Boiúna Über Alles or How I Met Sodapop

Boiúna Über Alles or How I Met Sodapop
California Über Alles - Dead Kennedys
(translated from the original statement by Beto Pleura)

It was in 1995, I think. Or was it 1996? I had a friend who lived in Boiúna and you must be wondering where Boiúna is. It’s on the B side of Taquara, which is the B side of Jacarepaguá, which is the B side of Barra, which is the B side of Rio de Janeiro. In other words, far away as fuck!

When I went there to do some college work, I would only come back three days later. One of those days, he insisted that we go to a party at a friend’s house, in the same condominium. We got there and, from the terrace of the house, the friends of my friend’s friend greeted us by throwing water and making Soviet Cuisine jokes. I don’t know what was in the legal and illegal drugs in that place, but I’ve never seen so many euphoric people on the terrace of a house, including in the pool.

It wasn’t a costume party, but there were people in costumes. It wasn’t a family party, but there were family. A skinny guy dressed as a devil (his sister’s red swimsuit over his mother’s red gym pants, trident, horns and a pointy tail) was taking a beer bath while dancing with a goth chick with a noose around her neck to the sound of California Über Alles by the Dead Kennedys. It was a kind of sociocultural syncretism that I don’t know if was admirable or scary.

Much later, when a third of the guests, guests of the guests and thoroughbred gatecrashers had already left and another third lay unconscious somewhere, the music stopped, to the protest of the resisters and the relief of the neighbors. Someone announced that the show was about to start. Two guys picked up guitars and recruited another to take over a Cassio keyboard set up on the table of drinks and snacks, among quarters and limes and bottles of tequila. Two more brought some percussion instruments clearly intended for Samba, which made me think I was about to hear Paulinho da viola sung by a long-haired grunge guy.

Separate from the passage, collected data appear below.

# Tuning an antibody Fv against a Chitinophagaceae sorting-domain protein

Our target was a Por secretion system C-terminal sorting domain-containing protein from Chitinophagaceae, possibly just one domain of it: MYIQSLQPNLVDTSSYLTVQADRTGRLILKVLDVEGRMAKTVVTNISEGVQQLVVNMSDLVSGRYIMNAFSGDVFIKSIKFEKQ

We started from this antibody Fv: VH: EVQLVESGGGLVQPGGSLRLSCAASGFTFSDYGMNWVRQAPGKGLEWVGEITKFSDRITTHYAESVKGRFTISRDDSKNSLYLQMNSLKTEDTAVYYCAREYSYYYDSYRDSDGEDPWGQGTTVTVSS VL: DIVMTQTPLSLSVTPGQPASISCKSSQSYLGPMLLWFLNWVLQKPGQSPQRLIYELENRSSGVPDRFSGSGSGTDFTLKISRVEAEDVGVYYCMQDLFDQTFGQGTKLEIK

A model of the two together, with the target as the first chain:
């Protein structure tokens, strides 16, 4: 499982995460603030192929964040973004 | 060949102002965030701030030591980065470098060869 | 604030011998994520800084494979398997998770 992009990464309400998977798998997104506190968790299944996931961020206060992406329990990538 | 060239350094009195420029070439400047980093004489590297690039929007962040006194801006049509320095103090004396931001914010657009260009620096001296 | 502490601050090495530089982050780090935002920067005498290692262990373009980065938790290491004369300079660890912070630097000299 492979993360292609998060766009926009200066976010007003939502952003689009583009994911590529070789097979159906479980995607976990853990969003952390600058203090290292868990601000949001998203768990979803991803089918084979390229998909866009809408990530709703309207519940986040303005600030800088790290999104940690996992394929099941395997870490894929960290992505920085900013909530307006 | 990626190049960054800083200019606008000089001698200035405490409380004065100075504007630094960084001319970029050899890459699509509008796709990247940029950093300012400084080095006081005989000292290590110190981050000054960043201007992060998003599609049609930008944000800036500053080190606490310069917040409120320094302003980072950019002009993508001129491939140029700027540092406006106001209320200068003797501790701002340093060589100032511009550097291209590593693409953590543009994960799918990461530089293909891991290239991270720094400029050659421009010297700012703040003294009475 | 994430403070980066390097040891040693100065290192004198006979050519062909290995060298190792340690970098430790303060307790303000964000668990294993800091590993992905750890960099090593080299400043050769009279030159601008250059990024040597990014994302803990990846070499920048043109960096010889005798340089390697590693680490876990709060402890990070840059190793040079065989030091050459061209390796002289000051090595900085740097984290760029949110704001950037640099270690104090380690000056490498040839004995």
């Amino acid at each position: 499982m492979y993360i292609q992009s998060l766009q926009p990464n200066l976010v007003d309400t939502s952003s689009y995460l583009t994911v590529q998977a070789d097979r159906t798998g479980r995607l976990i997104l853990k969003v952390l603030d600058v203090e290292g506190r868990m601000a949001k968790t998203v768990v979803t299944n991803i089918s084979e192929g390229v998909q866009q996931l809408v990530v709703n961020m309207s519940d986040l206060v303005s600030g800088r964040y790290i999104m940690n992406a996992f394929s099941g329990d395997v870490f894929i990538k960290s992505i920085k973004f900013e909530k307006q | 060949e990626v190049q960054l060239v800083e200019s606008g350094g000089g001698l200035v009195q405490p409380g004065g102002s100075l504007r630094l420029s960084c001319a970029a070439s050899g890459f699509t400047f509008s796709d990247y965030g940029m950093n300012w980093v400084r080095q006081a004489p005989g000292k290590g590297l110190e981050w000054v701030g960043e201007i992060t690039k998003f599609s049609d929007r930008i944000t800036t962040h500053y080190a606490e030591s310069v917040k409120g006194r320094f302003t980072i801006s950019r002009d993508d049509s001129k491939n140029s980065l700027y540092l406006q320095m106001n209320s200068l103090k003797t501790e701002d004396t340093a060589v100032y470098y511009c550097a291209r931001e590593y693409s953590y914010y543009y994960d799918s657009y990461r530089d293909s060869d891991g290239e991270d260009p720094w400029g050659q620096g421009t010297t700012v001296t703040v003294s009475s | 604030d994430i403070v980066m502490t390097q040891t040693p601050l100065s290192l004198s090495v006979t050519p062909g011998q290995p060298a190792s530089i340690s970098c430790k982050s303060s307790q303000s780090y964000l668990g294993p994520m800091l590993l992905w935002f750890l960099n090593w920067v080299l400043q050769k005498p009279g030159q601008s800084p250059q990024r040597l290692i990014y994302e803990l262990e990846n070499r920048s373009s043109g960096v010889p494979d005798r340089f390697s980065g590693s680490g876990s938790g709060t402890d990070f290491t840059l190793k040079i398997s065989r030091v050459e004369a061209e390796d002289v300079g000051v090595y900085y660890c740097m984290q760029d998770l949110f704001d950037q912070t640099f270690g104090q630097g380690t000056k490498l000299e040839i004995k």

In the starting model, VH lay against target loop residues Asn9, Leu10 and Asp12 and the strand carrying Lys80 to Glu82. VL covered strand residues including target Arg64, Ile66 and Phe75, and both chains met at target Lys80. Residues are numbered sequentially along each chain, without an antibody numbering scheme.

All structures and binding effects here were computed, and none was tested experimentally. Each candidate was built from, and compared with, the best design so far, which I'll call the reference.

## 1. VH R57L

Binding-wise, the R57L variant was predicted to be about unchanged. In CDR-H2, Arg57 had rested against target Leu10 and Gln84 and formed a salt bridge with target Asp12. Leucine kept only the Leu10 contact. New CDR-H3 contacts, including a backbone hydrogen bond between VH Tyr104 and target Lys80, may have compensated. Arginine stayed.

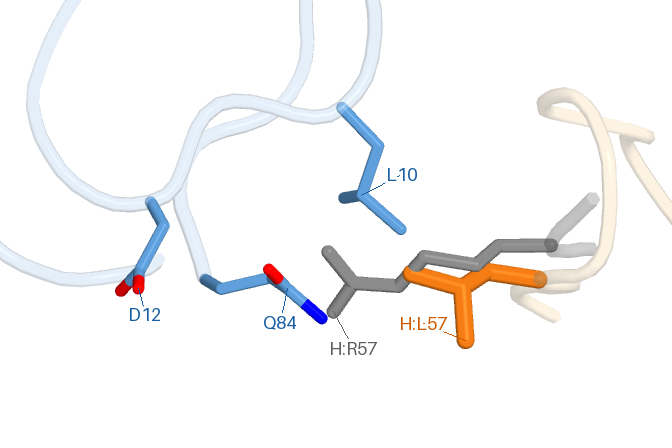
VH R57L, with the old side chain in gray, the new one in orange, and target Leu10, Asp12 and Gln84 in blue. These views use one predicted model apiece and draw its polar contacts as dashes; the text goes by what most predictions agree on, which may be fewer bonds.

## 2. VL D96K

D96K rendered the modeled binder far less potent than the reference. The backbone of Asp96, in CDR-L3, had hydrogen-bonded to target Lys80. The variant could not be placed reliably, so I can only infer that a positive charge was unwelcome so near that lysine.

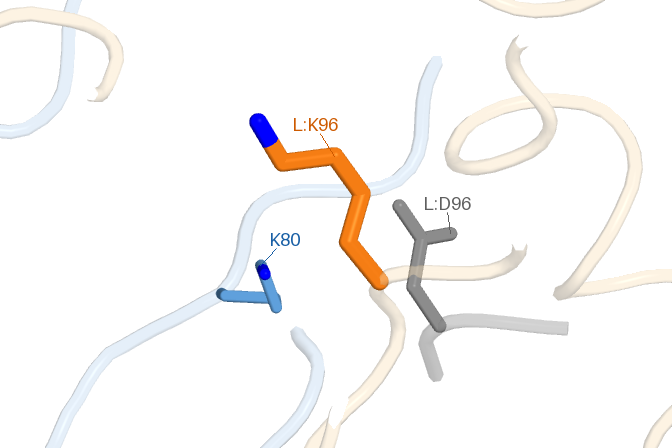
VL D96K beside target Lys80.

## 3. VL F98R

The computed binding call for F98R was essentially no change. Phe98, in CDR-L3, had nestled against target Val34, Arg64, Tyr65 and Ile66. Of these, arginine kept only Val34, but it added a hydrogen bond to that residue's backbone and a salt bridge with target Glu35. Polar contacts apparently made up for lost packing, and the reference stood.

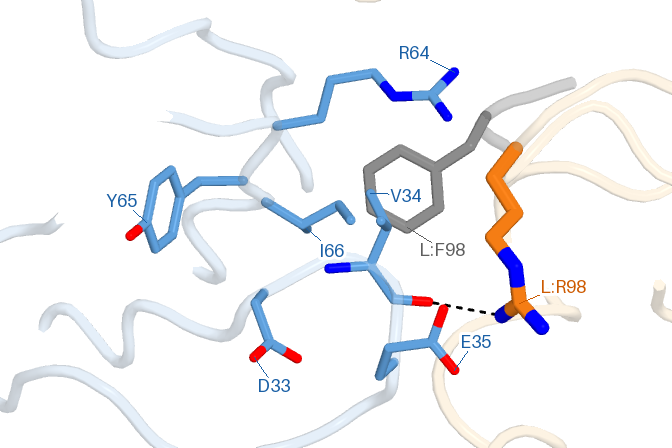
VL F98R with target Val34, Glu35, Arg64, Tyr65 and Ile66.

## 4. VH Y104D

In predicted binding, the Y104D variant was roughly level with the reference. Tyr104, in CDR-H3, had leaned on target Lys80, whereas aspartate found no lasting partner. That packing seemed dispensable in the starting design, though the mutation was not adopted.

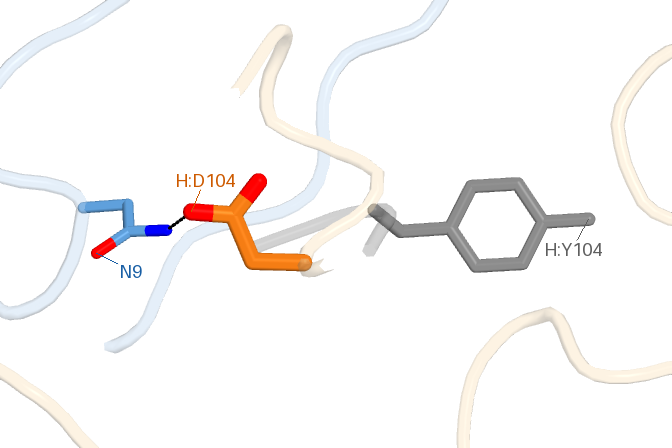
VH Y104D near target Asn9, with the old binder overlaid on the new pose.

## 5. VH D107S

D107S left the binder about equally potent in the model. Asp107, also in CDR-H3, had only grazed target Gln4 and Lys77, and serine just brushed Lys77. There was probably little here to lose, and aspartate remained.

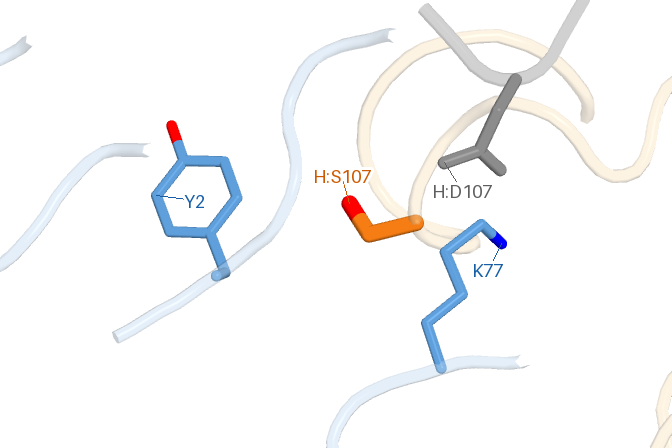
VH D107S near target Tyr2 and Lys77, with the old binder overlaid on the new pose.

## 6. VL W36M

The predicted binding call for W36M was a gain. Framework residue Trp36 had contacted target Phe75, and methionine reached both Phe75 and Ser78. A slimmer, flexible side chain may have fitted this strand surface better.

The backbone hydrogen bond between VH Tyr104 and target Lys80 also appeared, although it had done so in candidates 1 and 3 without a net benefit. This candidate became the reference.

They put some microphones on some amplifiers and exchanged insults about the right way to adjust positions and volumes. They started playing, not Samba, but an alternative rock beat that sounded like the most exotic thing I’ve ever heard, supported by a nylon-string guitar like the ones used to play bossa nova and another black one with metal strings that seemed to be the most expensive item in the neighborhood. You add in the Samba bass drum and the skinny devil’s drumming with the keyboard doubling as bass and the result sounded like a hashish wave, especially since I was really high on hashish.

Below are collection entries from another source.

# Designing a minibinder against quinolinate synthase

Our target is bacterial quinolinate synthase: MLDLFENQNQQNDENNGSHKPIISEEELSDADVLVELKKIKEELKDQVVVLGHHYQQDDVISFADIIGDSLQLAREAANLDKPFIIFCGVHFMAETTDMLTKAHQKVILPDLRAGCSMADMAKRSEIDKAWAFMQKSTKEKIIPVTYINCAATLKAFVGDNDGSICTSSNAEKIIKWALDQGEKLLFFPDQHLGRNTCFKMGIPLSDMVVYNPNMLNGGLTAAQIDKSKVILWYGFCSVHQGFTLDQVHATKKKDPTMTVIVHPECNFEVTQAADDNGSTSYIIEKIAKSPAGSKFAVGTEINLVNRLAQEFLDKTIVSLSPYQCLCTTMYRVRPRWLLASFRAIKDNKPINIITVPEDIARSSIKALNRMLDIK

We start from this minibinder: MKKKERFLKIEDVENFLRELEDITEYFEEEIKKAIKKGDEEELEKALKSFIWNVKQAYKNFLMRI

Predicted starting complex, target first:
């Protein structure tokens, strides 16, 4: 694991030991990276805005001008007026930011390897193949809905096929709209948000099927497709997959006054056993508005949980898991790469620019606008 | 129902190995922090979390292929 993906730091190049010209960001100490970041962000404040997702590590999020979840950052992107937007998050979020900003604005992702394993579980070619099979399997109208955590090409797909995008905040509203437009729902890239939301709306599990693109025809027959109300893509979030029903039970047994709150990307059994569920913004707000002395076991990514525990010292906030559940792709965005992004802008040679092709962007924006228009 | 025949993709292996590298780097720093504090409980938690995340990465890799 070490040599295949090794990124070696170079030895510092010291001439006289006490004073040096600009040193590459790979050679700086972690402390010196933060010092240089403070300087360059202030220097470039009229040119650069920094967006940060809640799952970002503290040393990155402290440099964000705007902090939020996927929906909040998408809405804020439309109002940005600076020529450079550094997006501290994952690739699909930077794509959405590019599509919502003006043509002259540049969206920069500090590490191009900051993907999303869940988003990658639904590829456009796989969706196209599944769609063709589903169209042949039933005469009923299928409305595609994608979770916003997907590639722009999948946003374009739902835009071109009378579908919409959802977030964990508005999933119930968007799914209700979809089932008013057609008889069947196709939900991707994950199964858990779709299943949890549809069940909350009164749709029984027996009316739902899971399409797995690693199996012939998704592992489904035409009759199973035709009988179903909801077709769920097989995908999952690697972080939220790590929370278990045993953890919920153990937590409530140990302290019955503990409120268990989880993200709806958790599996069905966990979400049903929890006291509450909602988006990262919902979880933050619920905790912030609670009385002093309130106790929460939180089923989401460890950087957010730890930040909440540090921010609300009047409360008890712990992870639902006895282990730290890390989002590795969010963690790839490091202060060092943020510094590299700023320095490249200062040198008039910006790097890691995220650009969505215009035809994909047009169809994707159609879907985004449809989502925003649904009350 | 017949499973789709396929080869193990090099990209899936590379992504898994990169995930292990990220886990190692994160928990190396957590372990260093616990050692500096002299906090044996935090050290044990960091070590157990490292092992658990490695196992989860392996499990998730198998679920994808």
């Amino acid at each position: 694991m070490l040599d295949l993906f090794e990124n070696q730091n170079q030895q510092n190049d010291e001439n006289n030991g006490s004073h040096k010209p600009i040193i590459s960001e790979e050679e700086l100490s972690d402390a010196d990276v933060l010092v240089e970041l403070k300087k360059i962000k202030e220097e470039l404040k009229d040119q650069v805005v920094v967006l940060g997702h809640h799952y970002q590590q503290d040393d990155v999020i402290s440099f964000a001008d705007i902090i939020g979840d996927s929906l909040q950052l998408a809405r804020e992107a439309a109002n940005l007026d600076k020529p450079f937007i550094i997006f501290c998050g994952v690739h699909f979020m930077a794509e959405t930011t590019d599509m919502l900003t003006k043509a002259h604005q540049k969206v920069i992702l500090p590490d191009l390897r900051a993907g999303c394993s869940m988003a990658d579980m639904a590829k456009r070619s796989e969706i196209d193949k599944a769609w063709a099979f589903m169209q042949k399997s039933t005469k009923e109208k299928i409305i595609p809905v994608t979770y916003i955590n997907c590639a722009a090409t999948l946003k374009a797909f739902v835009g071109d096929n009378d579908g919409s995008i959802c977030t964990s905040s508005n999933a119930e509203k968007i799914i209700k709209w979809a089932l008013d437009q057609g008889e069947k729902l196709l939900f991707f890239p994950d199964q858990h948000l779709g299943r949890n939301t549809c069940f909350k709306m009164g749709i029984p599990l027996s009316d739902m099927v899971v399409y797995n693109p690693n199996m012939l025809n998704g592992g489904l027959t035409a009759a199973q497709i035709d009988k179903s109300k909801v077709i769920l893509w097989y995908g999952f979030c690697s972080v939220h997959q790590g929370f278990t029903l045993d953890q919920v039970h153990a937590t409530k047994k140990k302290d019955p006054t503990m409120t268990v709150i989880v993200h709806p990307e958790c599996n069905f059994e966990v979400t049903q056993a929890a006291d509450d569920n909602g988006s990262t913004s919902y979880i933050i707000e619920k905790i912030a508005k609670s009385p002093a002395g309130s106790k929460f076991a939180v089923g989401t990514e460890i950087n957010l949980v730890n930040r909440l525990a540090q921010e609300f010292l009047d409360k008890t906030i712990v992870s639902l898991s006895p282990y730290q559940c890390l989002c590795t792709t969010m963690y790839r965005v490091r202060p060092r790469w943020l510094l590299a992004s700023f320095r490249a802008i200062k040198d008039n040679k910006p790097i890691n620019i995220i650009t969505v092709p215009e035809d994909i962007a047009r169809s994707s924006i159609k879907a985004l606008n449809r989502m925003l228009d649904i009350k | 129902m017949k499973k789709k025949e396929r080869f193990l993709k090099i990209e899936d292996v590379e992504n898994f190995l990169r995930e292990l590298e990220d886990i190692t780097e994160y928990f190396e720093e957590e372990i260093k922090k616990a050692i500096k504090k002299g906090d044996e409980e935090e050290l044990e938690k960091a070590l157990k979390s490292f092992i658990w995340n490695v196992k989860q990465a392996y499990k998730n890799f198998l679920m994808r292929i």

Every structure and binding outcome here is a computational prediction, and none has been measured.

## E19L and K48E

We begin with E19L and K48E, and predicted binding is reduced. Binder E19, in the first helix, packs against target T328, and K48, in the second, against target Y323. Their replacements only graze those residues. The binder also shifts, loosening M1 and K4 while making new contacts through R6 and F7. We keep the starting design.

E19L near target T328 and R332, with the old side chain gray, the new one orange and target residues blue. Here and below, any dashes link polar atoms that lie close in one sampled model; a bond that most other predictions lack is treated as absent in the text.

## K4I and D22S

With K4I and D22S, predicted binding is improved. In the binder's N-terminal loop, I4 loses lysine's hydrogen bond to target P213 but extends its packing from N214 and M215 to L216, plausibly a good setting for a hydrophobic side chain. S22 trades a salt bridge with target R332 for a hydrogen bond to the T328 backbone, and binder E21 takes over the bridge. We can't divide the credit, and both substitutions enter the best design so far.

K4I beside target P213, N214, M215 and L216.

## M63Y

That’s when, out of nowhere, the hottest woman at the party, who I’d been staring at all night without the courage to get close to, simply dragged an armchair, sat down in the middle of the guys, grabbed a microphone and started singing like an angel. Her voice reverberated in the space between the White Stone mountains, or at least that’s what I imagined because her mic was connected to a reverb pedal at full blast and each word sung by that creature’s hoarse voice from the party stamped my neurons with a memory that will go with me to the beyond.

“Me ignora, mas sei, me adora. Diz que não, mas não vai embora. Me diz então, se é sim ou não.”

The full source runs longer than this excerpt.